Mullen Daniel J, Wu Zexun, Nelson-Moore Ethan, Cao Huan, Han Lauren, Offringa Ite A, Rhie Suhn K
Department of Cancer Biology, Norris Comprehensive Cancer Center, Keck School of Medicine, University of Southern California, Los Angeles, CA 90033, United States.
Department of Surgery, Keck School of Medicine, University of Southern California, Los Angeles, CA 90033, United States.
Bioinformatics. 2025 Aug 2;41(8). doi: 10.1093/bioinformatics/btaf435.
There is a lack of publicly available bioinformatic tools that can be widely used by researchers to identify transcription factors (TFs) that regulate cell type-specific regulatory elements (REs). To address this, we developed the Tracing regulatory Element Networks using Epigenetic Traits (TENET) R/Bioconductor package. By collecting hundreds of histone mark and open chromatin datasets from a variety of cell lines, primary cells, and tissues, and comparing these features along with matched DNA methylation and gene expression data, TENET identifies TFs and REs linked to a specific cell type. Moreover, we developed methods to interrogate findings using motifs, clinical information, and other genomic and chromatin conformation capture datasets, and applied them to pan-cancer data, highlighting TFs and REs associated with ten different cancer types. TENET enables researchers to better characterize the 3D epigenomes of cell types of interest for future clinical applications.

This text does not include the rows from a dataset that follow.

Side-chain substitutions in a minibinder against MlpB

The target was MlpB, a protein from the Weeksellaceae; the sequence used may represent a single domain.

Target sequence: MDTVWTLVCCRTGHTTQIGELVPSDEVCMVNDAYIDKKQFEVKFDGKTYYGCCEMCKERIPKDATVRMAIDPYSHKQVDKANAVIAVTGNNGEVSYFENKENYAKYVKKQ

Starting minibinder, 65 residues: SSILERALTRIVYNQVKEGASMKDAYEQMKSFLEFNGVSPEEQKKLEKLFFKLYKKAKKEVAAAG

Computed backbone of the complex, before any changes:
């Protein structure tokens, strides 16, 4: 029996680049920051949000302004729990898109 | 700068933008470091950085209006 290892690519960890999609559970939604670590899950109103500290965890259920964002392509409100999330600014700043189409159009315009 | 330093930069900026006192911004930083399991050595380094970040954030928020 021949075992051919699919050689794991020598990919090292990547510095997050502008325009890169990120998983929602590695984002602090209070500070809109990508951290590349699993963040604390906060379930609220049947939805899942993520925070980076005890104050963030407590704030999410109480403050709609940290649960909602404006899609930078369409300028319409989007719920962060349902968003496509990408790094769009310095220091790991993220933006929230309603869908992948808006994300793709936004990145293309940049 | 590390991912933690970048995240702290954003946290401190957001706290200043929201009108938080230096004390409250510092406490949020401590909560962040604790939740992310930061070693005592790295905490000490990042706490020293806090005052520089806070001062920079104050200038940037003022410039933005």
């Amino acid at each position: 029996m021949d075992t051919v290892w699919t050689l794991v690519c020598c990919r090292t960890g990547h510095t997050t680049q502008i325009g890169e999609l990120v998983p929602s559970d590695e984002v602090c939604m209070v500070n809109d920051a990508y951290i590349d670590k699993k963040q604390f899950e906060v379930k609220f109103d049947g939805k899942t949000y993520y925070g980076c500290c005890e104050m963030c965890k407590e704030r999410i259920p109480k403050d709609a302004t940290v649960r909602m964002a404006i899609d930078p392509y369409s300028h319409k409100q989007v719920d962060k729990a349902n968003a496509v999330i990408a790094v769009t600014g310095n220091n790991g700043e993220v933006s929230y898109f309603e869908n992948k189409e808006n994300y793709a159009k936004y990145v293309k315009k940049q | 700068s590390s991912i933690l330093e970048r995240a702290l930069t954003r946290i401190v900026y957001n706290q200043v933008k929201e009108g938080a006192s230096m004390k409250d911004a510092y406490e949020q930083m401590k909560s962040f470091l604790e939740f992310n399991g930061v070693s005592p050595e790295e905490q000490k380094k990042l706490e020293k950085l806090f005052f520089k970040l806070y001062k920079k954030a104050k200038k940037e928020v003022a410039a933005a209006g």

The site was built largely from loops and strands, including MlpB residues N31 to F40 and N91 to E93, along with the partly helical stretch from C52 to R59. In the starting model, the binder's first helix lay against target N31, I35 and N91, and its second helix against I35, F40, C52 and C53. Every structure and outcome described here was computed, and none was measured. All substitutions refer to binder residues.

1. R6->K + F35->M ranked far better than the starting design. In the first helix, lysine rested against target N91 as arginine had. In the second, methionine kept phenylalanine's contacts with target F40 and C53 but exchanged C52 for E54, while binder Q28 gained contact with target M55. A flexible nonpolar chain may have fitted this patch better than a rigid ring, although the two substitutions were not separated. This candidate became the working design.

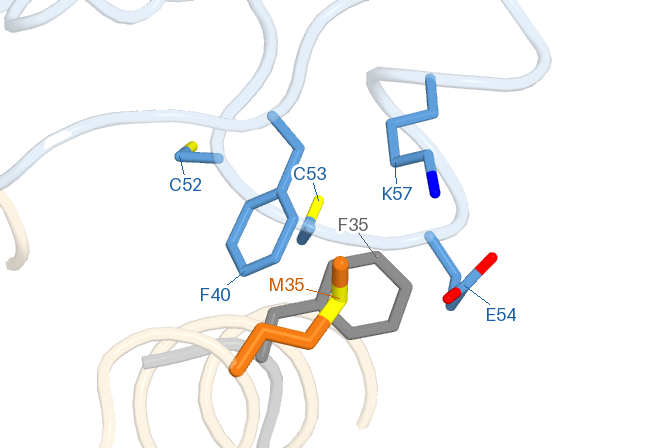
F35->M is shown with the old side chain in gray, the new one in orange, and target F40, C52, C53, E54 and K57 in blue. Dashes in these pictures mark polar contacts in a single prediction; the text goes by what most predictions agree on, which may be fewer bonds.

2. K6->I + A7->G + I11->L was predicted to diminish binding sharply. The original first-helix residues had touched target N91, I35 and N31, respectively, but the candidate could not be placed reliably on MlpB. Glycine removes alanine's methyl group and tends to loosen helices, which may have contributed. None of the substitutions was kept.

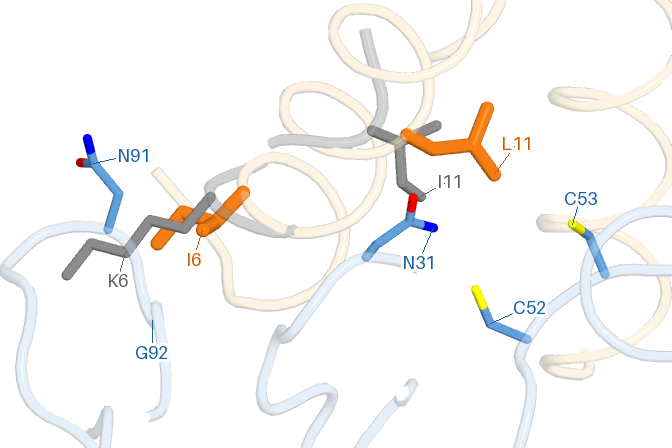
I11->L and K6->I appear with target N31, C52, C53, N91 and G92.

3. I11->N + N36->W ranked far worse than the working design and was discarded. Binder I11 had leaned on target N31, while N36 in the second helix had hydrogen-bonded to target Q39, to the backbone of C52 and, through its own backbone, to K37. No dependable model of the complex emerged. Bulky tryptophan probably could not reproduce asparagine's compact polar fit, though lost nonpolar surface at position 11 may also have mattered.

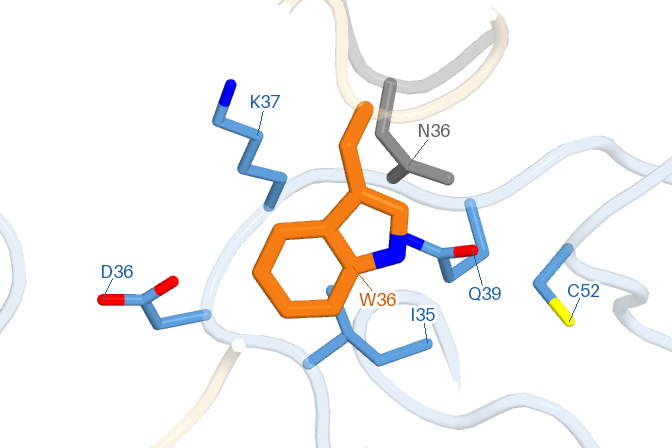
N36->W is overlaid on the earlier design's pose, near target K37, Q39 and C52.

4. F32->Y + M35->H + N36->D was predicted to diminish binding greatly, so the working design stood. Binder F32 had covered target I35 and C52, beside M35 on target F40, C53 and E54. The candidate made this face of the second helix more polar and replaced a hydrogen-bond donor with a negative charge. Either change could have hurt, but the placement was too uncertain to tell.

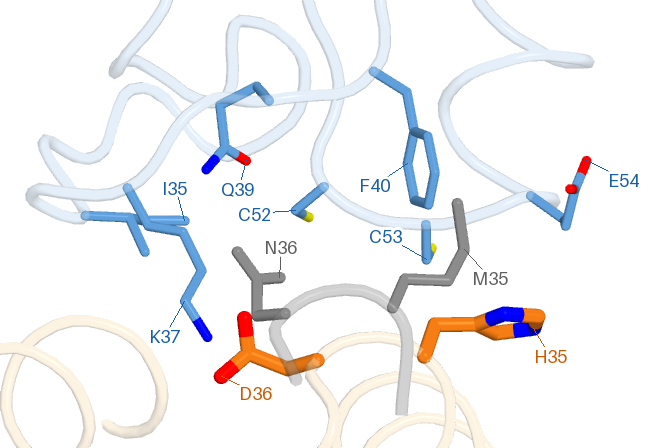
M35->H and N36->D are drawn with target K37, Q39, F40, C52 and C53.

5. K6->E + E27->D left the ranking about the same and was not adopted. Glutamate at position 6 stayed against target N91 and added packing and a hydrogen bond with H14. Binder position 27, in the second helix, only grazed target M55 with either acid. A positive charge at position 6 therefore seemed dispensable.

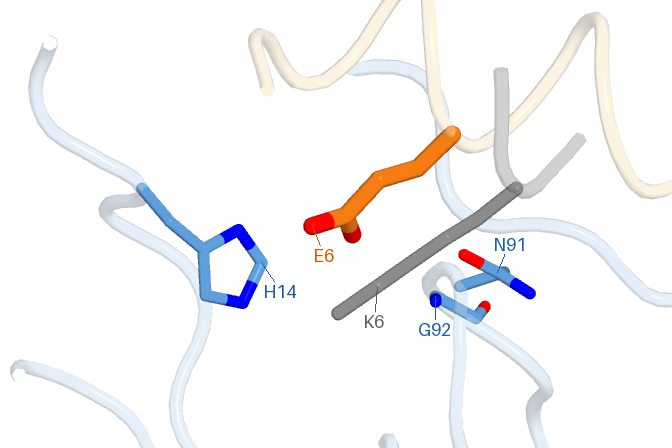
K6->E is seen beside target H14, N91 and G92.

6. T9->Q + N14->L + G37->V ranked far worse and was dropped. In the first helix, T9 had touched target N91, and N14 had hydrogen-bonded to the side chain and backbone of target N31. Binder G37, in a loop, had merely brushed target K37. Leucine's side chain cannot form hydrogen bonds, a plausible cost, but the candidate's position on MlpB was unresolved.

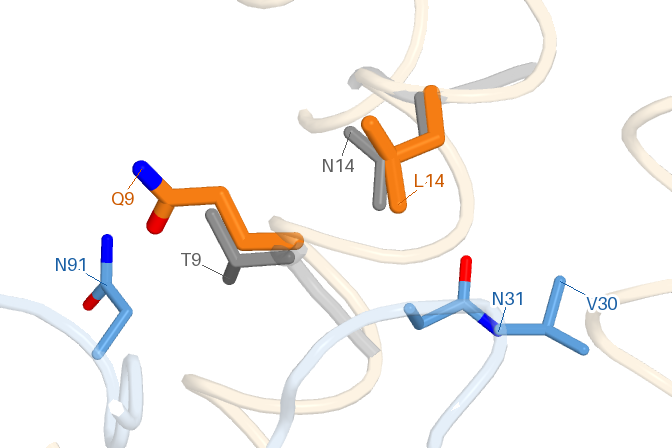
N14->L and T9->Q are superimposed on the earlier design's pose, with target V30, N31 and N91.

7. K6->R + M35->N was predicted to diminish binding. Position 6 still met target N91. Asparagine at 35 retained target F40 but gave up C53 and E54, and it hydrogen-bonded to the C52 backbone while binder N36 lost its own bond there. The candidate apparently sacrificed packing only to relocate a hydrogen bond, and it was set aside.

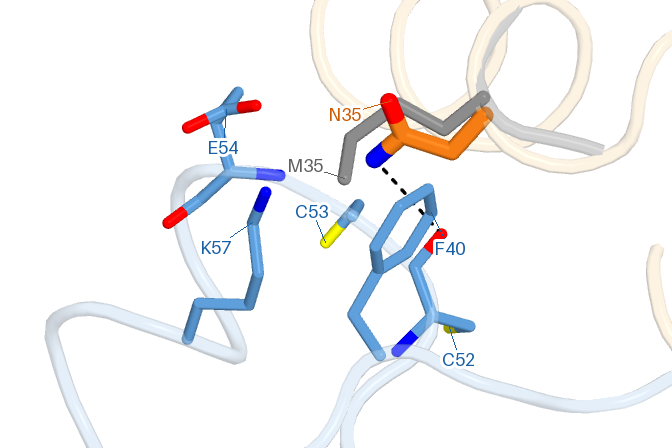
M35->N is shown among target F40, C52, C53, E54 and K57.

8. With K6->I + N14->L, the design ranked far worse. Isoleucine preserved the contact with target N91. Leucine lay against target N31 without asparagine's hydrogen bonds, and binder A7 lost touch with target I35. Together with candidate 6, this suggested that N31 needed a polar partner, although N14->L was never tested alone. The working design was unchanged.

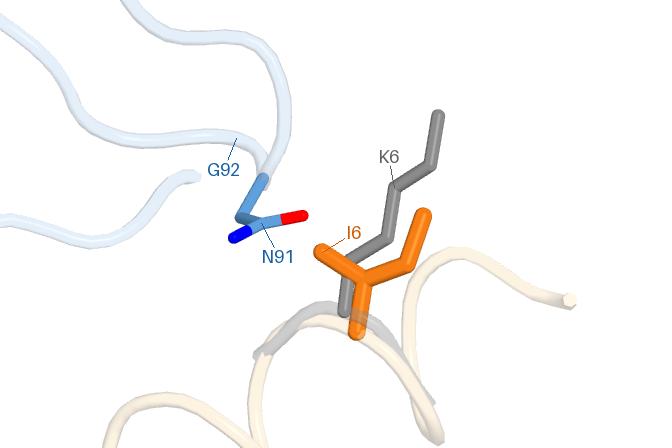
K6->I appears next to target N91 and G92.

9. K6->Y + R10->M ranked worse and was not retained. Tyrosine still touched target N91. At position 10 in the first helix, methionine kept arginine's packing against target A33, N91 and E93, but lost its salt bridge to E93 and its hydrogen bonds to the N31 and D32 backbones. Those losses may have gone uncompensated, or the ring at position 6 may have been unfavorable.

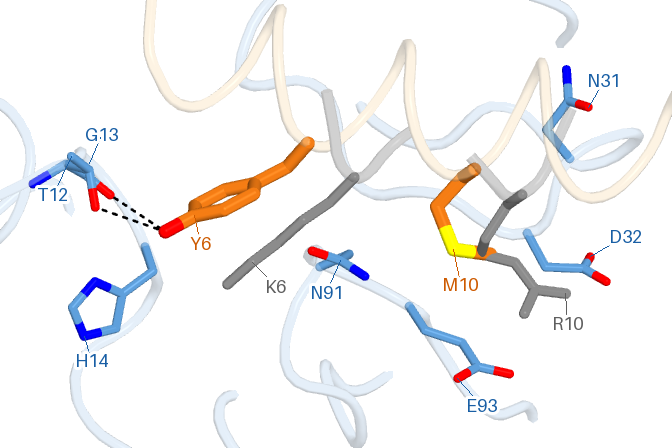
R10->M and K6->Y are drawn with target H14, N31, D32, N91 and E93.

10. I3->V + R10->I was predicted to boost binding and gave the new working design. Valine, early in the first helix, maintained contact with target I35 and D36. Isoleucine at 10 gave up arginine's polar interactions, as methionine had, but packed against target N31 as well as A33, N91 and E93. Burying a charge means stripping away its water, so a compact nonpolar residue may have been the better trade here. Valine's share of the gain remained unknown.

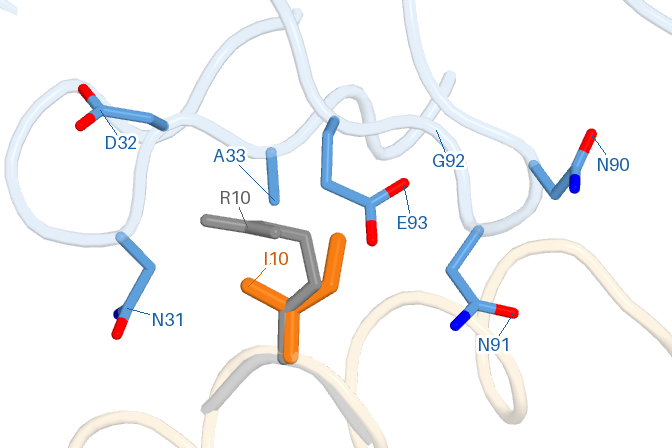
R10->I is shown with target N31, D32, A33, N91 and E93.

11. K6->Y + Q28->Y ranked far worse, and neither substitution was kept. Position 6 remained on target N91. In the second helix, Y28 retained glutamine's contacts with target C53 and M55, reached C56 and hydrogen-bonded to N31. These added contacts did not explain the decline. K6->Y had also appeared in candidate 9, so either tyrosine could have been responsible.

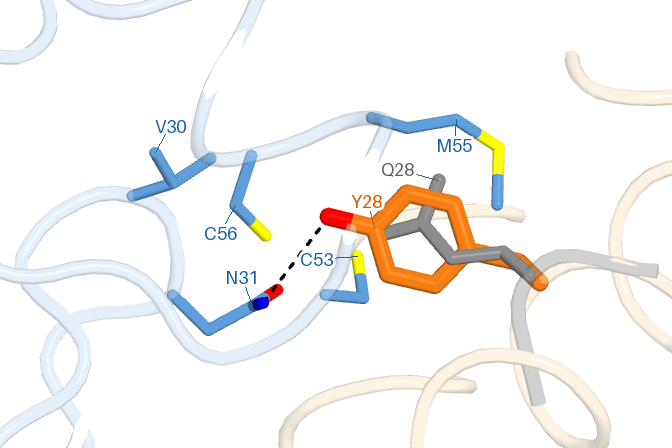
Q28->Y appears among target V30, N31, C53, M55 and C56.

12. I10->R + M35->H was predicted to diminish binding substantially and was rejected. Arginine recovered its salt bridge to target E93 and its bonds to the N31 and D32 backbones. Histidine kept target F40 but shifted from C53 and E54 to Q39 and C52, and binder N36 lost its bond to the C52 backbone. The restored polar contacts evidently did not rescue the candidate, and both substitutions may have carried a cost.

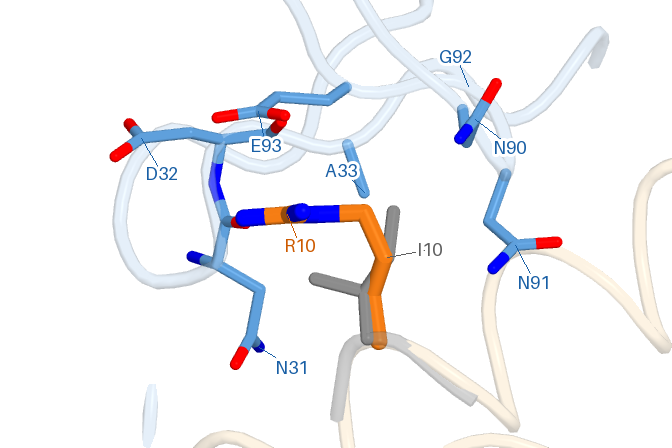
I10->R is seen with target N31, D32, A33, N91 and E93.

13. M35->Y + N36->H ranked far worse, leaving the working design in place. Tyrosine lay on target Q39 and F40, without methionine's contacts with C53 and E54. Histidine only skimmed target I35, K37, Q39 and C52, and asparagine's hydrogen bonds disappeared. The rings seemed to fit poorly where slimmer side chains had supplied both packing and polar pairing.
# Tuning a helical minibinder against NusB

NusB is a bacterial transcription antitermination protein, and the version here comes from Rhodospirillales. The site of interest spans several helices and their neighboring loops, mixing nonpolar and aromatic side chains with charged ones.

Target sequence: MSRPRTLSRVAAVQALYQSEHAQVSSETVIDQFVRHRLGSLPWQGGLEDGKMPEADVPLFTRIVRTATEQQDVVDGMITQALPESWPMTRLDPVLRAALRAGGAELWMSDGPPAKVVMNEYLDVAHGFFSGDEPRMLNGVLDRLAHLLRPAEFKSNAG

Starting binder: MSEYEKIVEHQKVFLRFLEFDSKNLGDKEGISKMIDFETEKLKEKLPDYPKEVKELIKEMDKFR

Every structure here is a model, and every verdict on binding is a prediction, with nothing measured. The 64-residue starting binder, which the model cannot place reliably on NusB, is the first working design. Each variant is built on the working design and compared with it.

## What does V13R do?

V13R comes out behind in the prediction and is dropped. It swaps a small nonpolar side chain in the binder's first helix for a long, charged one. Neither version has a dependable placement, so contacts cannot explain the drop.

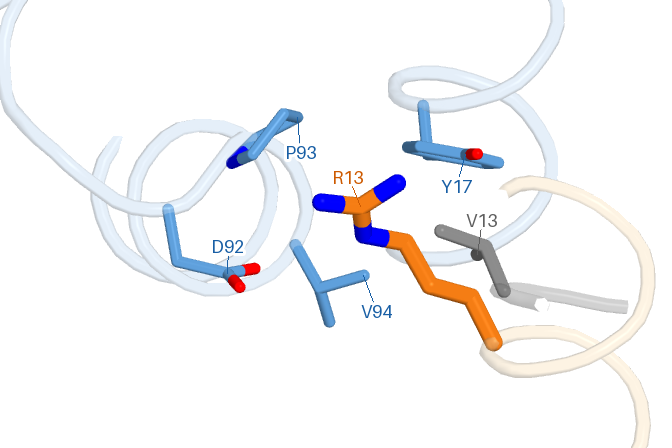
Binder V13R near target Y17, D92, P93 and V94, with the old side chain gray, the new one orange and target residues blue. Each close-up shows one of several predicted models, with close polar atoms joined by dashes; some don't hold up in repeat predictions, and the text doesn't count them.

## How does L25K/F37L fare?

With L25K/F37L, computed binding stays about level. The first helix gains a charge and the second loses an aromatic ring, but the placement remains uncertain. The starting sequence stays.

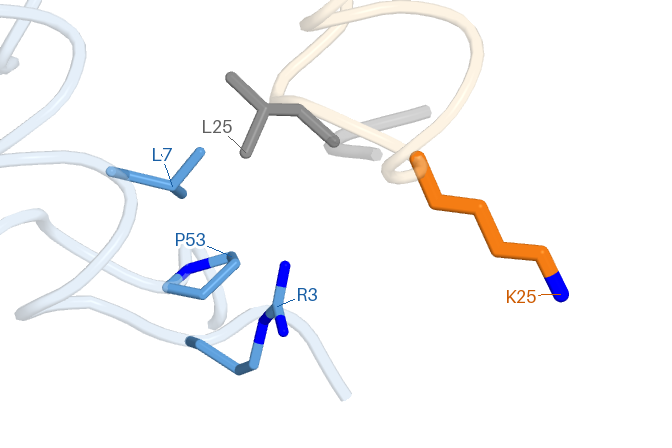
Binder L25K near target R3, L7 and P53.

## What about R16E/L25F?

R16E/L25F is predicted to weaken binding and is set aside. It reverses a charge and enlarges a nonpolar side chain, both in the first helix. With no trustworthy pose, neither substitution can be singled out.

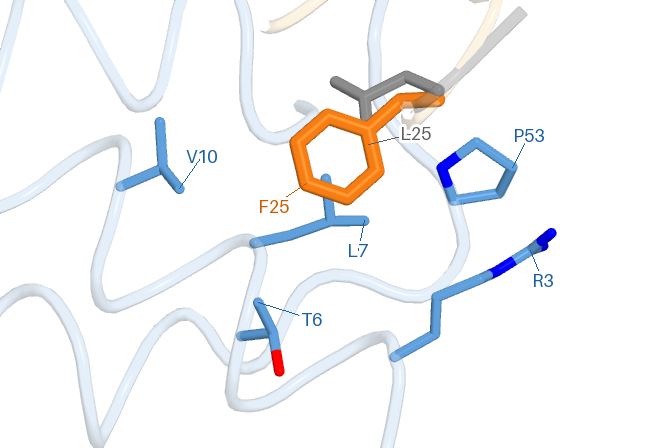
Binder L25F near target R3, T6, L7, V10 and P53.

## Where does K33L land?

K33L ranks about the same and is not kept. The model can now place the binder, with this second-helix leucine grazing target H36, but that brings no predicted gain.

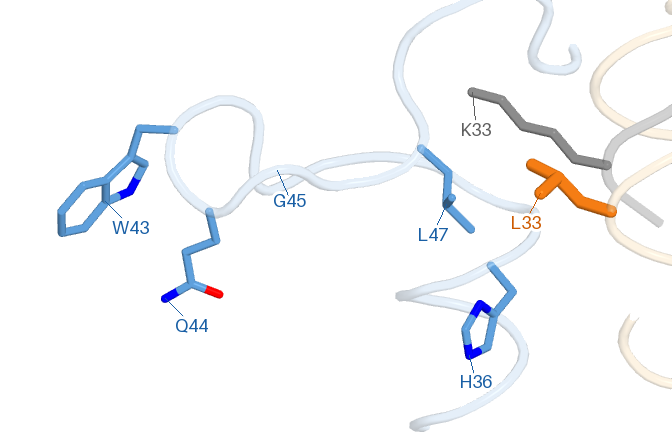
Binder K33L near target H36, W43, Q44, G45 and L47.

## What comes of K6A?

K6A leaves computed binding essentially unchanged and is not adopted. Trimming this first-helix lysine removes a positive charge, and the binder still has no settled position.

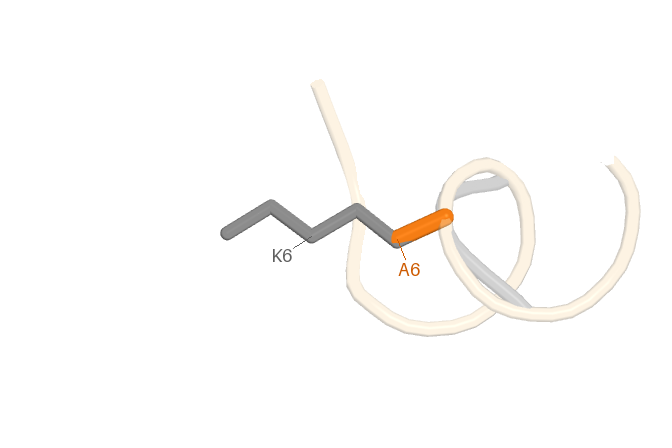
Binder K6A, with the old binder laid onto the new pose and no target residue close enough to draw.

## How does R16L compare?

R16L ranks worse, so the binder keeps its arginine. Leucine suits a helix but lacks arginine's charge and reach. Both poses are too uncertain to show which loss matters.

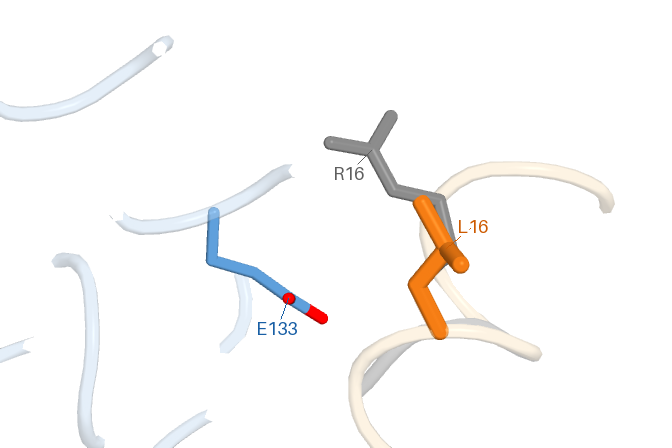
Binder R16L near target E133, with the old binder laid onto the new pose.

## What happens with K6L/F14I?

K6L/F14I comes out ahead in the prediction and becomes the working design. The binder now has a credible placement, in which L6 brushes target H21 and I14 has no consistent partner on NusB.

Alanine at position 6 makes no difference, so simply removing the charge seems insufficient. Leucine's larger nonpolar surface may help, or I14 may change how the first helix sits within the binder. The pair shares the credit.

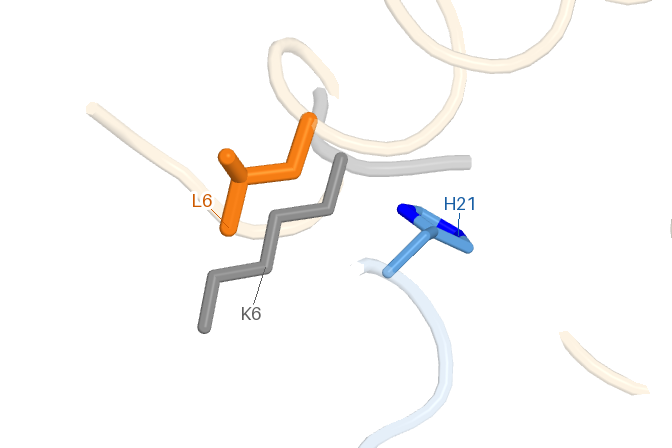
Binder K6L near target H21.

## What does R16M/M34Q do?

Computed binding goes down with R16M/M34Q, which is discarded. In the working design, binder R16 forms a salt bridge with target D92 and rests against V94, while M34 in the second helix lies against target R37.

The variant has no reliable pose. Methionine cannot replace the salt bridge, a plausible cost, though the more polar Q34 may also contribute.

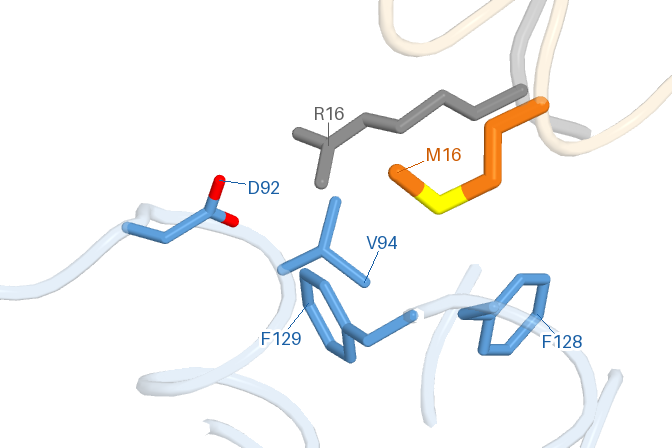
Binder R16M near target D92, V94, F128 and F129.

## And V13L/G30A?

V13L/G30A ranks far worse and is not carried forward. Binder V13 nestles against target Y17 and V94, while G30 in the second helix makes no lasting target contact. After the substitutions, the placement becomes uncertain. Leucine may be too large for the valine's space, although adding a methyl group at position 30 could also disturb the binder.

TENET is available at http://bioconductor.org/packages/TENET. Curated functional genomic datasets utilized by TENET are available at http://bioconductor.org/packages/TENET.AnnotationHub. Example datasets are available at http://bioconductor.org/packages/TENET.ExperimentHub.
目前缺乏可供研究人员广泛使用的生物信息学工具来识别调控细胞类型特异性调控元件(RE)的转录因子(TF)。为了解决这一问题,我们开发了利用表观遗传特征追踪调控元件网络(TENET)的R/Bioconductor软件包。通过收集来自多种细胞系、原代细胞和组织的数百个组蛋白标记和开放染色质数据集,并将这些特征与匹配的DNA甲基化和基因表达数据进行比较,TENET可识别与特定细胞类型相关的TF和RE。此外,我们还开发了利用基序、临床信息以及其他基因组和染色质构象捕获数据集来探究研究结果的方法,并将其应用于泛癌数据,突出了与十种不同癌症类型相关的TF和RE。TENET使研究人员能够更好地表征感兴趣细胞类型的三维表观基因组,以用于未来的临床应用。